Le pillage des richesses d’Afrique par les puissances occidentales sert aussi à alimenter les guerres civiles et les conflits interethniques. La compagnie française Elf prenait part à la guerre civile au Congo-Brazzaville dans les années 1990. Le diamant a alimenté la guerre en Angola, au Liberia, en RDC et en Sierra Leone. Le pétrole a fait de même en Angola et au Congo-Brazzaville; il continue d’ensanglanter le Nigeria aujourd’hui.

Dans ce contexte, on devine aisément que des ressources nationales il ne reste plus grand-chose pour les simples citoyens. Les pays s’installent dans la disette, une situation favorable à l’élargissement du clivage ethnique. Car les seuls qui ont la chance d’accéder aux maigres ressources du pays sont de moins en moins enclins à les partager avec ceux qui ne sont pas des leurs.

Regarder vers l’avenir

Ce n’est pas l’existence d’ethnies qui pose problème en Afrique; c’est le fait que la gestion d’un État se fonde sur une éthique « les miens en premier », logique antipolitique et antidémocratique.
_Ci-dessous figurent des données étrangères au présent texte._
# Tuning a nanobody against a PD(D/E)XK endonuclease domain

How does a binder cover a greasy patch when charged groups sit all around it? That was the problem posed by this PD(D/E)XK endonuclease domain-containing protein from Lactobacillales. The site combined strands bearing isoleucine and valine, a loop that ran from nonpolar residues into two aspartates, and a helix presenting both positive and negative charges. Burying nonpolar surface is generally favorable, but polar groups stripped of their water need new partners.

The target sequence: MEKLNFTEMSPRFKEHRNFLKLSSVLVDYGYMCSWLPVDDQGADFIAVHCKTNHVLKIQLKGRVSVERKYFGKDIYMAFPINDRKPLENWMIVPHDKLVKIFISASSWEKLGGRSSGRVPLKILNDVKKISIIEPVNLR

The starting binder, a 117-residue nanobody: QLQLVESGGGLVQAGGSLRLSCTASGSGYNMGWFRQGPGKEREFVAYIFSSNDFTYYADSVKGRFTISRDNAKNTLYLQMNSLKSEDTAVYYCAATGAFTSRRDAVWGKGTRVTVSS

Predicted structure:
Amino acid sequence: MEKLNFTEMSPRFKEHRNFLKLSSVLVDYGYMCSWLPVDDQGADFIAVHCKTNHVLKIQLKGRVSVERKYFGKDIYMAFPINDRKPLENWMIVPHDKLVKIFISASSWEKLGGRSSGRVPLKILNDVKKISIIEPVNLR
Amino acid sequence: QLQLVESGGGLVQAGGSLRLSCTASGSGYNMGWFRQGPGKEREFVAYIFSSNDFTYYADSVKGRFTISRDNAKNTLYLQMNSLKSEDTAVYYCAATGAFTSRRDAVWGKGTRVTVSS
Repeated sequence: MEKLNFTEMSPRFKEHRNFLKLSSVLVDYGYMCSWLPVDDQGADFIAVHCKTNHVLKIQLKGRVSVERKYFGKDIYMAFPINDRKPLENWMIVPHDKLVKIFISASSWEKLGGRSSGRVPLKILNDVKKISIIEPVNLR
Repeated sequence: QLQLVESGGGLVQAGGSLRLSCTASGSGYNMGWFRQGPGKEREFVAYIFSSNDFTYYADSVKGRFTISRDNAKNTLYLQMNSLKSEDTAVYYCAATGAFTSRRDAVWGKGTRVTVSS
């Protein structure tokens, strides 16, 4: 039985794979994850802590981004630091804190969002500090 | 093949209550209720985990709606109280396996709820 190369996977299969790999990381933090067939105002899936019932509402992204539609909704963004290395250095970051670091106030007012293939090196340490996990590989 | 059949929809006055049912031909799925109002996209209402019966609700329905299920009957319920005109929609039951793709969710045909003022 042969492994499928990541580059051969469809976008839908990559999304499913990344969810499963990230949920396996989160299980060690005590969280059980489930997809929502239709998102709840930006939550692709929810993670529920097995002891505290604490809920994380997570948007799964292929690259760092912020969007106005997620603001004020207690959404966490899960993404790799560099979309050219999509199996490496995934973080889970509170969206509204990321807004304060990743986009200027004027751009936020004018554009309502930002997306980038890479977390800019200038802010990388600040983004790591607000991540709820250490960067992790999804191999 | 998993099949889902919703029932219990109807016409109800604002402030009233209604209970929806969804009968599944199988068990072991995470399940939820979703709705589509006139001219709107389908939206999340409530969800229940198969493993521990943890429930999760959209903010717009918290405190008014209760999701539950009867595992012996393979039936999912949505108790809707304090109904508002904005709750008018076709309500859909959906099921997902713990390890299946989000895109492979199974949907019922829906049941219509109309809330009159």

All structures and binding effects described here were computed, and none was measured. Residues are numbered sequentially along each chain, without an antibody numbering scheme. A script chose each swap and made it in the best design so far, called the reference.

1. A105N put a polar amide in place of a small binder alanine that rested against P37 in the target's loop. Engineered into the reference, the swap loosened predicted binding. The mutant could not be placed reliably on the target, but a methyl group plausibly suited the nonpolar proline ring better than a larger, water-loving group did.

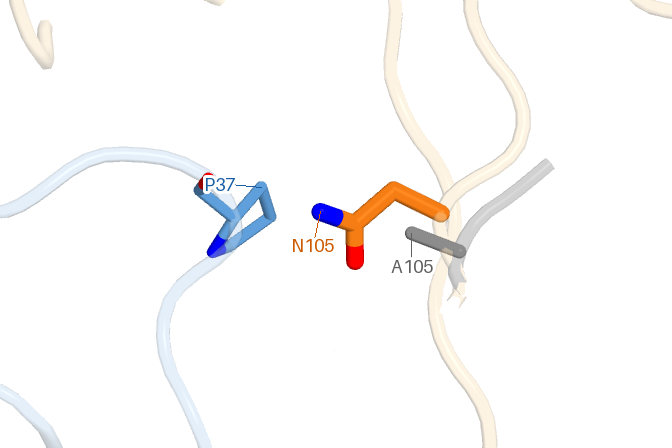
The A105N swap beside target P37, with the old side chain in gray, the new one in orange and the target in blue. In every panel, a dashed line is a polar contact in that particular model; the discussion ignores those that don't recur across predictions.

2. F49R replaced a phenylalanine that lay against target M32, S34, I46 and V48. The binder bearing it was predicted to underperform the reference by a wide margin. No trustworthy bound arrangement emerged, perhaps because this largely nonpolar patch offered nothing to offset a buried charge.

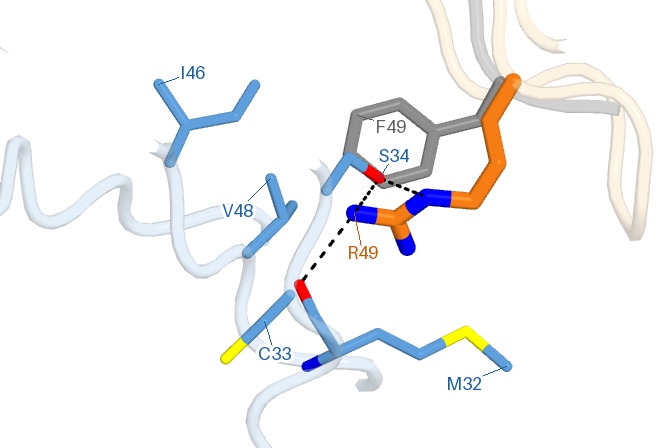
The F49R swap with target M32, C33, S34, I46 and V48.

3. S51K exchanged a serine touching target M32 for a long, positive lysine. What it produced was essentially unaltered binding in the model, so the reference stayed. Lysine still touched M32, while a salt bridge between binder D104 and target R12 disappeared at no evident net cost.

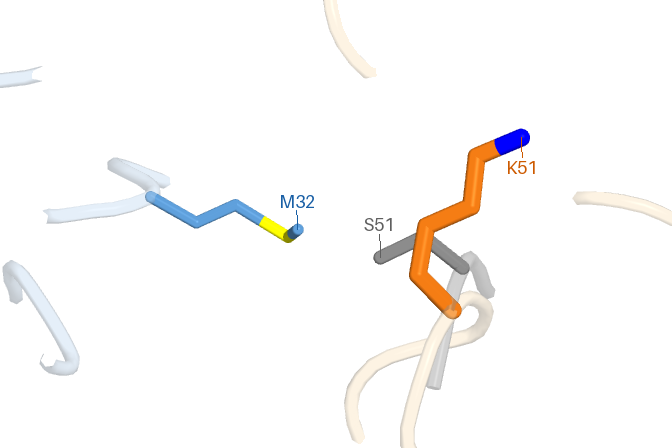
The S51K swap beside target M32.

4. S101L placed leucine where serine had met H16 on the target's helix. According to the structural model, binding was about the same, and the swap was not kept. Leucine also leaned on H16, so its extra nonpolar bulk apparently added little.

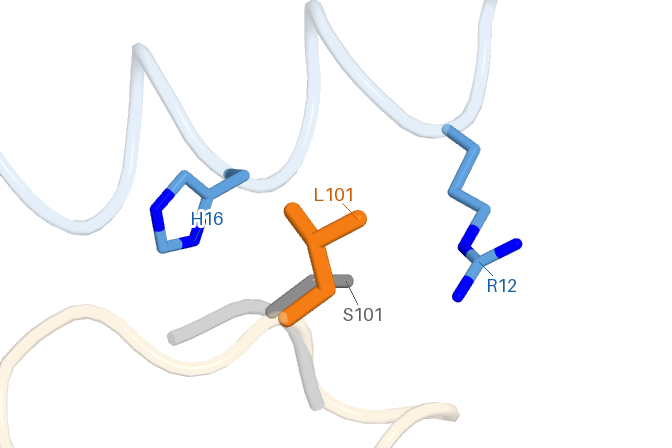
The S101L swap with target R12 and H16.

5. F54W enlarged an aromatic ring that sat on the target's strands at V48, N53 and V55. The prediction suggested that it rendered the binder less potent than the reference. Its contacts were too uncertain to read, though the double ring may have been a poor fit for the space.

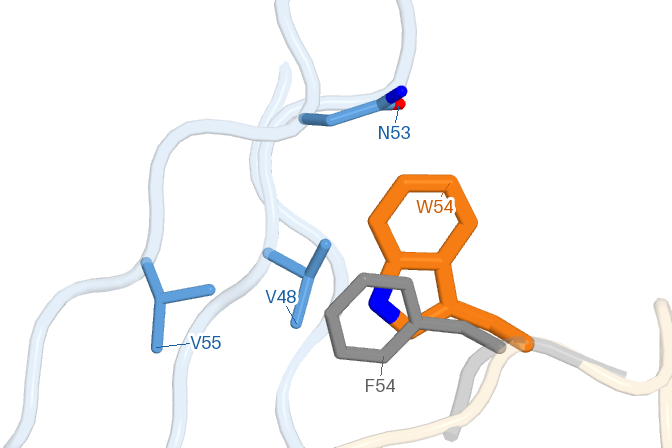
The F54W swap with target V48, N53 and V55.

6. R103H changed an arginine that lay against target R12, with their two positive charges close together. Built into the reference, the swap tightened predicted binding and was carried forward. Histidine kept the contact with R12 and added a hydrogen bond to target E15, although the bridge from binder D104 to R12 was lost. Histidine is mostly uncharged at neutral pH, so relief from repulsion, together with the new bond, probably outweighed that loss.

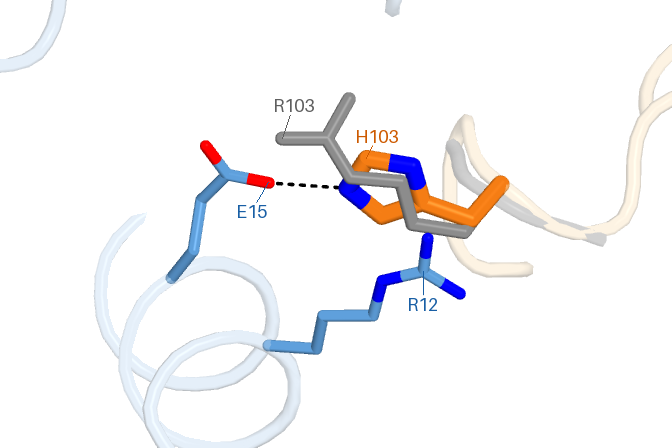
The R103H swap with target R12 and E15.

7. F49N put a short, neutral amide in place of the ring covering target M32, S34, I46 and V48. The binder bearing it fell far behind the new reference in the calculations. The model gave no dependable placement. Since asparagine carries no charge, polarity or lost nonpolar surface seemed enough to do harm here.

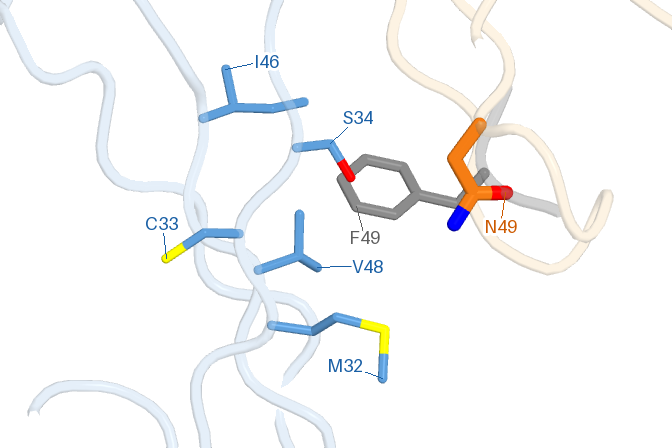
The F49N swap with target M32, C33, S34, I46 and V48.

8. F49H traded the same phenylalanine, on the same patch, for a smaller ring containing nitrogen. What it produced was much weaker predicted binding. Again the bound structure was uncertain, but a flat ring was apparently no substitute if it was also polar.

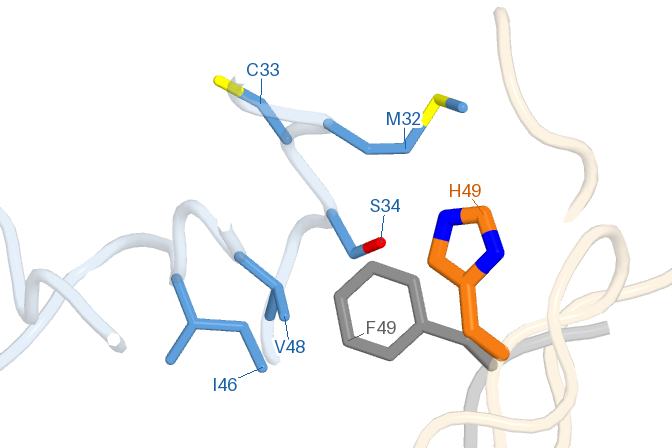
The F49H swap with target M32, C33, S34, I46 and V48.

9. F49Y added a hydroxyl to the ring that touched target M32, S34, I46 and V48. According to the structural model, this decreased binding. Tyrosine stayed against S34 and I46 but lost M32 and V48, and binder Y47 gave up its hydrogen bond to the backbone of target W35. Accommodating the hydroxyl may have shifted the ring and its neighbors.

Dans un contexte de pérennisation de la disette par le système économique mondial, cette éthique-là engendrera la haine à laquelle répondront la haine et la violence. Or, le futur des nations africaines ne peut pas être une éternelle reproduction des haines du passé. Il faut regarder vers l’avenir. Ce continent marginalisé peut décoller. Pour cela, l’Afrique ne devra pas avoir peur d’adopter quelques principes universels : jouer le jeu de l’alternance politique et de la gestion transparente, garantir la justice et les libertés individuelles, assurer un partage équitable des ressources nationales. Il faudra, naturellement, mettre un terme à l’exploitation de l’Afrique et au pillage de ses ressources afin que celles-ci servent au bien-être des Africaines et des Africains.



[1] M’bokolo, Elikia  et Amselle, J.-L., Au cœur de l’ethnie : ethnie, tribalisme et État en Afrique, Paris, La Découverte, 1999 et Bayart, J.-F., L’illusion identitaire, Paris, Fayard, 1996.

[2] Thual, François, Les conflits identitaires, Paris, Ellipses/Marketing, 1995.

[3] L’État en Afrique : la politique du ventre, Paris, Fayard, 1989, p. 79.

[4] Diouf, Mamadou, « Between Ethnic Memories and Colonial History in Senegal : The MFDC & the Struggle for Independance in Casamance », dans Bruce Berman et al., Ethnicity and Democracy in Africa, Oxford, Ohio University Press, 2004, pp. 218-239.

[5] « Ethnicity and Nigerian Politics : The Past in the Yoruba Present », dans Bruce Berman et al., op. cit. pp. 148-165.